(Items listed in a dataset)
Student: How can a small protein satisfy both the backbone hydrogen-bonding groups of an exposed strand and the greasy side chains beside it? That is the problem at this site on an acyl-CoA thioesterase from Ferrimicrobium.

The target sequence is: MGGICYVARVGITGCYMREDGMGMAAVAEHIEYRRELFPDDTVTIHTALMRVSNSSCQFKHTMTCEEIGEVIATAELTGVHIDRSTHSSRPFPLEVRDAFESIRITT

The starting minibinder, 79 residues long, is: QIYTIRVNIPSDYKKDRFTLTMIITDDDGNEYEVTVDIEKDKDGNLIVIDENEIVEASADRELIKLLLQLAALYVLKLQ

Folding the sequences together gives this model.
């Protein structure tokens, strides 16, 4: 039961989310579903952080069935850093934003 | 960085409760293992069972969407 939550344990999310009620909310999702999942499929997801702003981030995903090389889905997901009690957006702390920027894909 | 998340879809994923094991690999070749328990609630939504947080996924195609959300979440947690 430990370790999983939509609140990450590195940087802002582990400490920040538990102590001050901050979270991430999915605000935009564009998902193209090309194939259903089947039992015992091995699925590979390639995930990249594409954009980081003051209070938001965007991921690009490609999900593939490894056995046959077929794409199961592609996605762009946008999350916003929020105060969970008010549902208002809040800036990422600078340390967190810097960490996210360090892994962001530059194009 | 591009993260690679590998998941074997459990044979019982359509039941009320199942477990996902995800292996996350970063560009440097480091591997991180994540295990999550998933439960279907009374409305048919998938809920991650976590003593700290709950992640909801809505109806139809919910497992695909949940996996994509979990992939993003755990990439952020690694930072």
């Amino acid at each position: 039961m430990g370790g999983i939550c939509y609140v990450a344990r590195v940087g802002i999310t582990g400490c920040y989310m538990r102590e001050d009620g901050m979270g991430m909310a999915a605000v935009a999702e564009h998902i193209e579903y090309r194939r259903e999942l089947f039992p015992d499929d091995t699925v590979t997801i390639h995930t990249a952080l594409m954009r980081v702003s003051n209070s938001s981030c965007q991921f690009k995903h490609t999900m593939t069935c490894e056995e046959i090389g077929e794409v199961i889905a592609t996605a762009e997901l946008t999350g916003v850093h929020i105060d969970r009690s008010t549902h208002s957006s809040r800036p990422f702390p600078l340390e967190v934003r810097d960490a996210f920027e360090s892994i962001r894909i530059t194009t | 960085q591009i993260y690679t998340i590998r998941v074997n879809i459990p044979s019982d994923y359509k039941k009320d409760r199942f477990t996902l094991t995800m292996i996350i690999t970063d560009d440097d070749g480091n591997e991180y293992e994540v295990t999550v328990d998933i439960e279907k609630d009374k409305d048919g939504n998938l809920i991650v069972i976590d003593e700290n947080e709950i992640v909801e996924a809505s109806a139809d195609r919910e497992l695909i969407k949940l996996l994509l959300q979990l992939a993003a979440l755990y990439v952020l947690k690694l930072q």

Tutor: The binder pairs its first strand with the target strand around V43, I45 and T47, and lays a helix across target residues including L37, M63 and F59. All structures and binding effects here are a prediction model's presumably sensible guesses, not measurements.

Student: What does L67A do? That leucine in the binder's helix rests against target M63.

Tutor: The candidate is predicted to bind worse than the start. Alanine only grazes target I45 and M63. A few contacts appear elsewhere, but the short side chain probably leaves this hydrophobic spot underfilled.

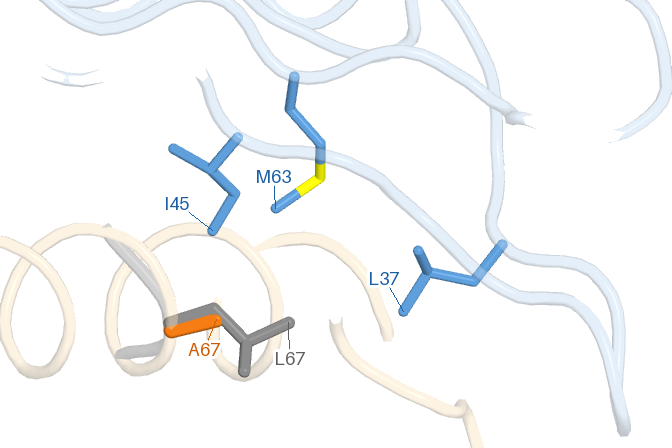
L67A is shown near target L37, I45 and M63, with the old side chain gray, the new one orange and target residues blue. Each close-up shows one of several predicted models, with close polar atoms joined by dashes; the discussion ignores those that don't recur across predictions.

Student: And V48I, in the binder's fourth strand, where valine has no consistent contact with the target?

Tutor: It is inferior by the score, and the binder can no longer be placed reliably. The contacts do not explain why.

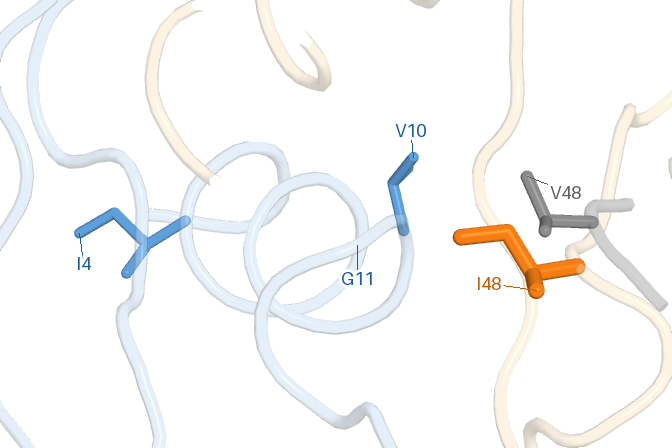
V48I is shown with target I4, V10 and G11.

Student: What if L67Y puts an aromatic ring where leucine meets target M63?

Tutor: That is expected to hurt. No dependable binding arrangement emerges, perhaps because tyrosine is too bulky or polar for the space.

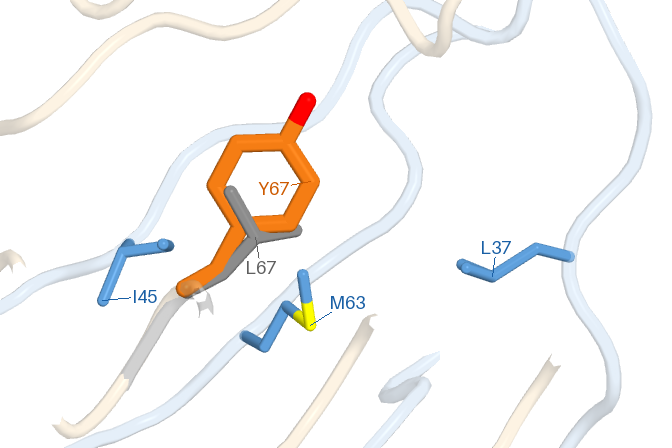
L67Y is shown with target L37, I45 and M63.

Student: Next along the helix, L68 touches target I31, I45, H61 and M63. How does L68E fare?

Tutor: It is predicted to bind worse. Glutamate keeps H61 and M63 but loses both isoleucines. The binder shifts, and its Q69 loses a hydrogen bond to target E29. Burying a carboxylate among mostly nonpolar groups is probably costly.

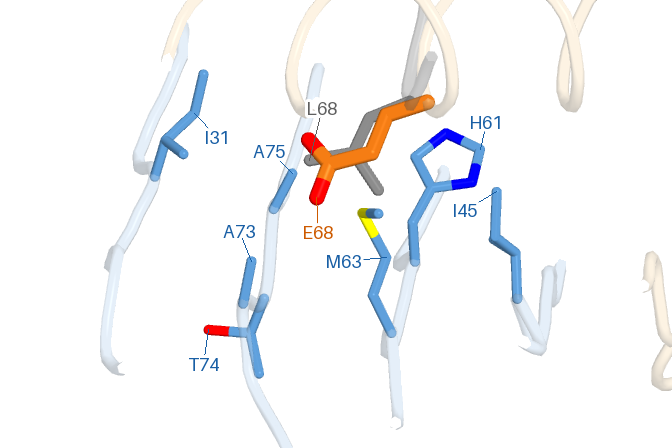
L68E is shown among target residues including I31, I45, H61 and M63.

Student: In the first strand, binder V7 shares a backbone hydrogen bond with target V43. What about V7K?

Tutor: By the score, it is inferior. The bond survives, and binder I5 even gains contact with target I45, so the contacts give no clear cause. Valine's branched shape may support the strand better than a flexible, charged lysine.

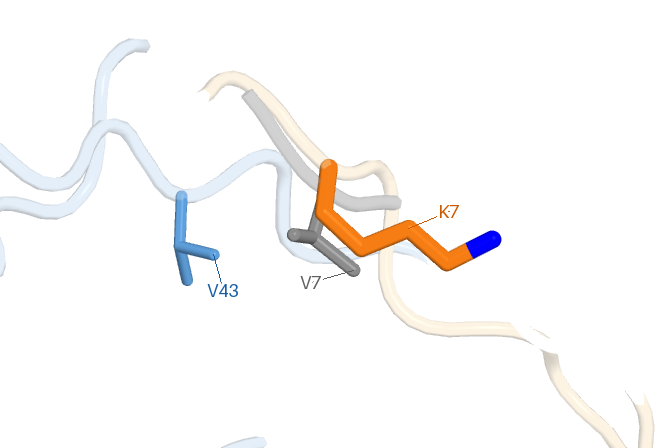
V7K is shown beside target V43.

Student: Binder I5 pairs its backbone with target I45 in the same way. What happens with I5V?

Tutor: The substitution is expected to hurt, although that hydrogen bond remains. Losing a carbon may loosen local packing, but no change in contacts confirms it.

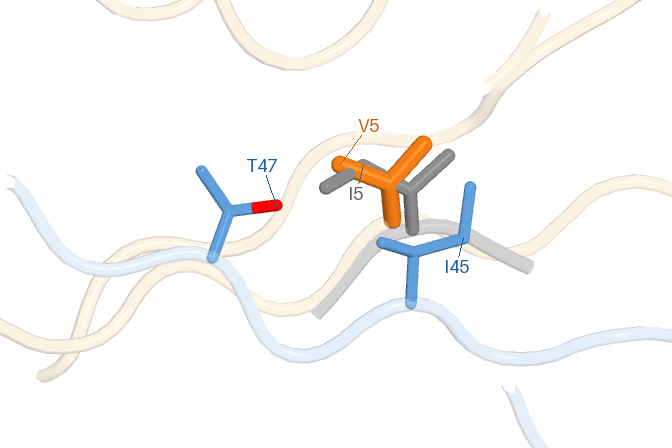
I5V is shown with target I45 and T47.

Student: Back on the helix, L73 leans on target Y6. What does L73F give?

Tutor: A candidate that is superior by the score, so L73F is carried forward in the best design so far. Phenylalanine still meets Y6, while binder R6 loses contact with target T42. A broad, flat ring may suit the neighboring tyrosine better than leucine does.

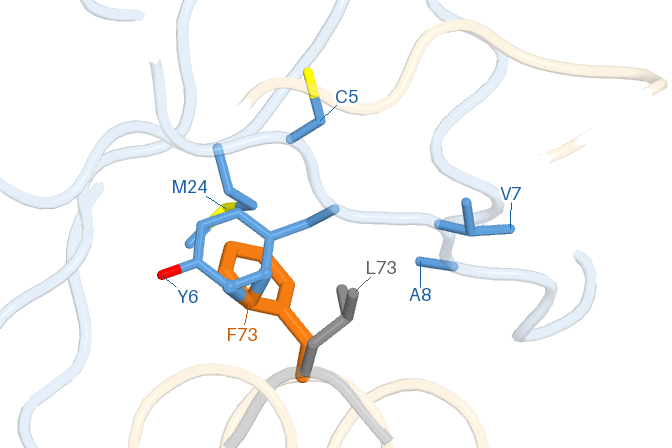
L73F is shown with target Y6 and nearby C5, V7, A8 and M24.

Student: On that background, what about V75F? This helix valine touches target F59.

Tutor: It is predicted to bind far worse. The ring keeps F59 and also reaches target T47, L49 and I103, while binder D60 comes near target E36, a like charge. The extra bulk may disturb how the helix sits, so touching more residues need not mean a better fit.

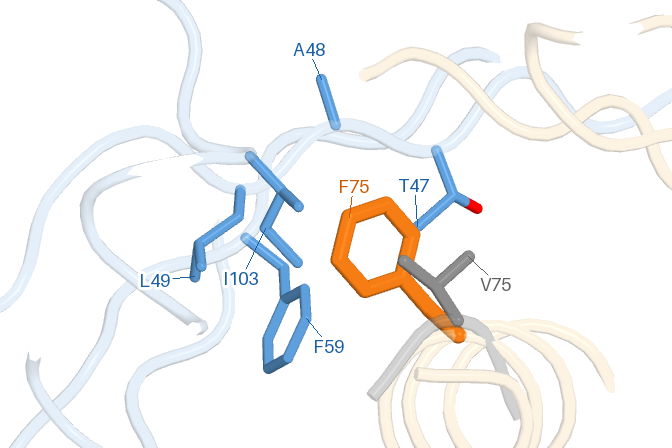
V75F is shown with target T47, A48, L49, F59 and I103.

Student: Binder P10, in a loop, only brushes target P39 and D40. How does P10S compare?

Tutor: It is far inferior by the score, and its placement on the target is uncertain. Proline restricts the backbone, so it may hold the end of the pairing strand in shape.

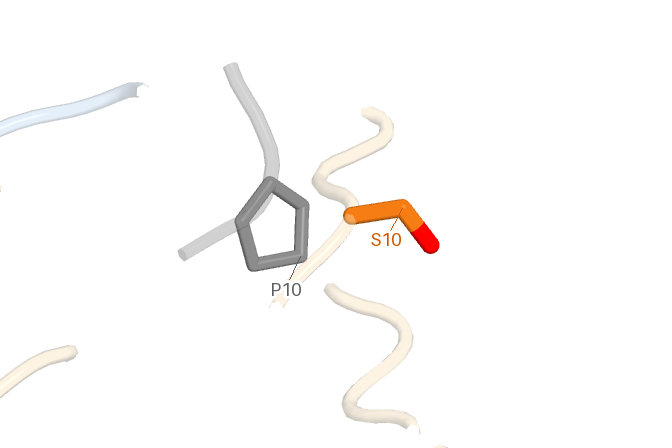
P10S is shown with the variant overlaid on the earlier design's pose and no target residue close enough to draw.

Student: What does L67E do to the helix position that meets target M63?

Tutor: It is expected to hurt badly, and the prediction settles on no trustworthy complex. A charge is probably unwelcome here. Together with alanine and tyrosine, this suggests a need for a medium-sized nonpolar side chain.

▸ Task description
Return all lines of the data in which the string "about" appears.

▸ Answer box
Student: In the first strand, binder V7 shares a backbone hydrogen bond with target V43. What about V7K?
Student: On that background, what about V75F? This helix valine touches target F59.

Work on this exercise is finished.